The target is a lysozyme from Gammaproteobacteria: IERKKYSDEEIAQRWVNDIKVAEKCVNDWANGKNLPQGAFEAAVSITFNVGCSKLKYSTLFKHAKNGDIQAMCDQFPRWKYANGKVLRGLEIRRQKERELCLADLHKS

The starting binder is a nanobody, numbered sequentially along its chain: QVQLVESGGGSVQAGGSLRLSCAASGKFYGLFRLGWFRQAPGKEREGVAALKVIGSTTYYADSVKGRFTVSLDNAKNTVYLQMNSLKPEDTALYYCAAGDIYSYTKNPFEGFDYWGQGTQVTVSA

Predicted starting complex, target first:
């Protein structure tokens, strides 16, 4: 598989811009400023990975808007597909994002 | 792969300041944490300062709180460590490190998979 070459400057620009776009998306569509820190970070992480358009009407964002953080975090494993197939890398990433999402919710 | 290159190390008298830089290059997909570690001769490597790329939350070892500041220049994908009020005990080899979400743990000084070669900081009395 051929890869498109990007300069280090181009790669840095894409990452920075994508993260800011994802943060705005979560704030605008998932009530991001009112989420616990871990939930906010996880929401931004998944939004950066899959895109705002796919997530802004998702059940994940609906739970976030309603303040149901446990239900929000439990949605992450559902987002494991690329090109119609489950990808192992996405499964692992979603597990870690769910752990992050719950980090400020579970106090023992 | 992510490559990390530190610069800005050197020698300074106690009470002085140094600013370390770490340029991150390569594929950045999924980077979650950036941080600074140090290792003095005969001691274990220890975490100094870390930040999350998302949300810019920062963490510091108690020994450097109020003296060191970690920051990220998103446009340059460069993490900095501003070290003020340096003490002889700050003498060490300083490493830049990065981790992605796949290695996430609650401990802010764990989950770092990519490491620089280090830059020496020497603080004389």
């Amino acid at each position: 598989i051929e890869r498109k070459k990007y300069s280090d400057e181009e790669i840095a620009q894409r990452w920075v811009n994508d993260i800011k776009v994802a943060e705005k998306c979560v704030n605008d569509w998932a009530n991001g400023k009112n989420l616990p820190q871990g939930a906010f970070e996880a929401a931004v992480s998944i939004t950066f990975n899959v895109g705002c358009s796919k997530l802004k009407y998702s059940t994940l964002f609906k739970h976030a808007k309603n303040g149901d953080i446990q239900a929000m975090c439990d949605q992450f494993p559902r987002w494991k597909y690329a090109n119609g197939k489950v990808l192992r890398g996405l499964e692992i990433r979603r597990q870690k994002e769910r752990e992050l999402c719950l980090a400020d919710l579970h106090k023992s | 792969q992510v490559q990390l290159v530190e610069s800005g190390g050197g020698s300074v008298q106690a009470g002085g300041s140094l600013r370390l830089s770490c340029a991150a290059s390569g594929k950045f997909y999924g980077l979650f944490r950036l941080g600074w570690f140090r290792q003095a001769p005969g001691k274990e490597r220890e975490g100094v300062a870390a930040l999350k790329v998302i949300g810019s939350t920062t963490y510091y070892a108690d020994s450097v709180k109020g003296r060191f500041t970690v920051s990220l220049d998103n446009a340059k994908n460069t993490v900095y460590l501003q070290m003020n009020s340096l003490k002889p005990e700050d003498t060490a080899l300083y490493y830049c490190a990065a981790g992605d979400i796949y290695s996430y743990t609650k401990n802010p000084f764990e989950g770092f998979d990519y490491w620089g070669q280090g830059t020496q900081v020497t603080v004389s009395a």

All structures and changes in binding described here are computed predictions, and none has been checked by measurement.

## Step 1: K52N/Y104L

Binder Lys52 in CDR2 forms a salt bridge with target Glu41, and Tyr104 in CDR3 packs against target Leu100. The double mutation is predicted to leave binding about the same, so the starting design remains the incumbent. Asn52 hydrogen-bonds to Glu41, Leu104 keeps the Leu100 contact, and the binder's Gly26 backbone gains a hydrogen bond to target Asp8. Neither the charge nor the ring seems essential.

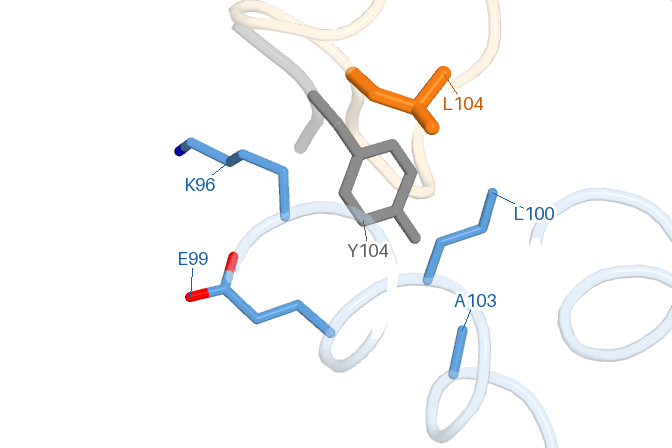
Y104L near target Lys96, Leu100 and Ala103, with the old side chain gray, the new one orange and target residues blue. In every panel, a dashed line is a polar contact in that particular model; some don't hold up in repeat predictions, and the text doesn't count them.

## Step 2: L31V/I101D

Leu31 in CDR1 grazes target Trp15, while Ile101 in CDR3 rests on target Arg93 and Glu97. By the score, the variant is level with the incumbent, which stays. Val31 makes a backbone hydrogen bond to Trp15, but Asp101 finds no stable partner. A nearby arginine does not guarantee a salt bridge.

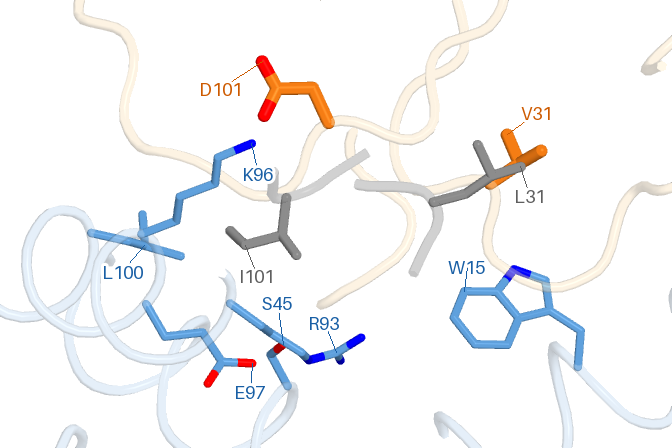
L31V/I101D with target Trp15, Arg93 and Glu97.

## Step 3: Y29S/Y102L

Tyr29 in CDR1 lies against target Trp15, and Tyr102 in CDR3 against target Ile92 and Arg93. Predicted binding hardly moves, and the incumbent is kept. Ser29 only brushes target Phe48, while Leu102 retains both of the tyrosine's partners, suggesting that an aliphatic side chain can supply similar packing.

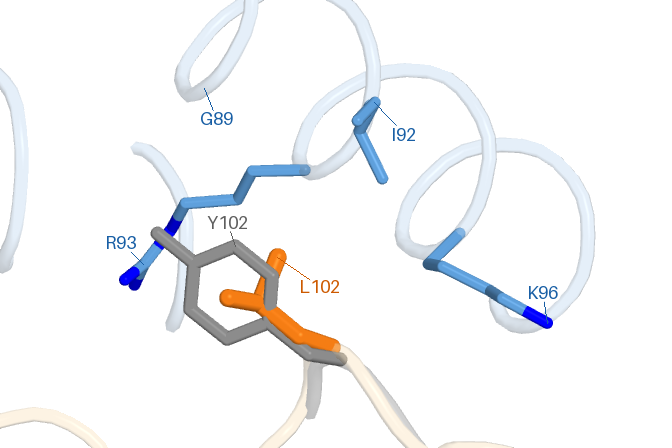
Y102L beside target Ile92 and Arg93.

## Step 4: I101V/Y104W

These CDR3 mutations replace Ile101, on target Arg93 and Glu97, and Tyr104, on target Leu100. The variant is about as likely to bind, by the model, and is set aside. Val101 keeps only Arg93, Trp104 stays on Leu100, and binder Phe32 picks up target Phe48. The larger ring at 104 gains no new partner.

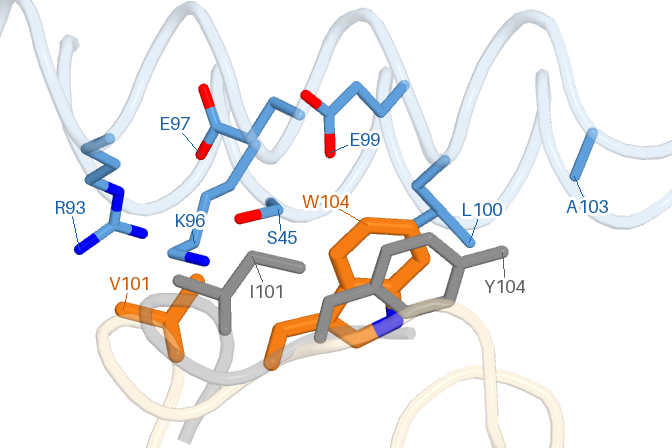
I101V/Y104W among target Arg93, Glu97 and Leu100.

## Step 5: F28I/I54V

————————

* _DIRECTIONS_
Take from the listing above each line containing "binder".

* _EXERCISE OUTPUT_
The starting binder is a nanobody, numbered sequentially along its chain: QVQLVESGGGSVQAGGSLRLSCAASGKFYGLFRLGWFRQAPGKEREGVAALKVIGSTTYYADSVKGRFTVSLDNAKNTVYLQMNSLKPEDTALYYCAAGDIYSYTKNPFEGFDYWGQGTQVTVSA
Binder Lys52 in CDR2 forms a salt bridge with target Glu41, and Tyr104 in CDR3 packs against target Leu100. The double mutation is predicted to leave binding about the same, so the starting design remains the incumbent. Asn52 hydrogen-bonds to Glu41, Leu104 keeps the Leu100 contact, and the binder's Gly26 backbone gains a hydrogen bond to target Asp8. Neither the charge nor the ring seems essential.
These CDR3 mutations replace Ile101, on target Arg93 and Glu97, and Tyr104, on target Leu100. The variant is about as likely to bind, by the model, and is set aside. Val101 keeps only Arg93, Trp104 stays on Leu100, and binder Phe32 picks up target Phe48. The larger ring at 104 gains no new partner.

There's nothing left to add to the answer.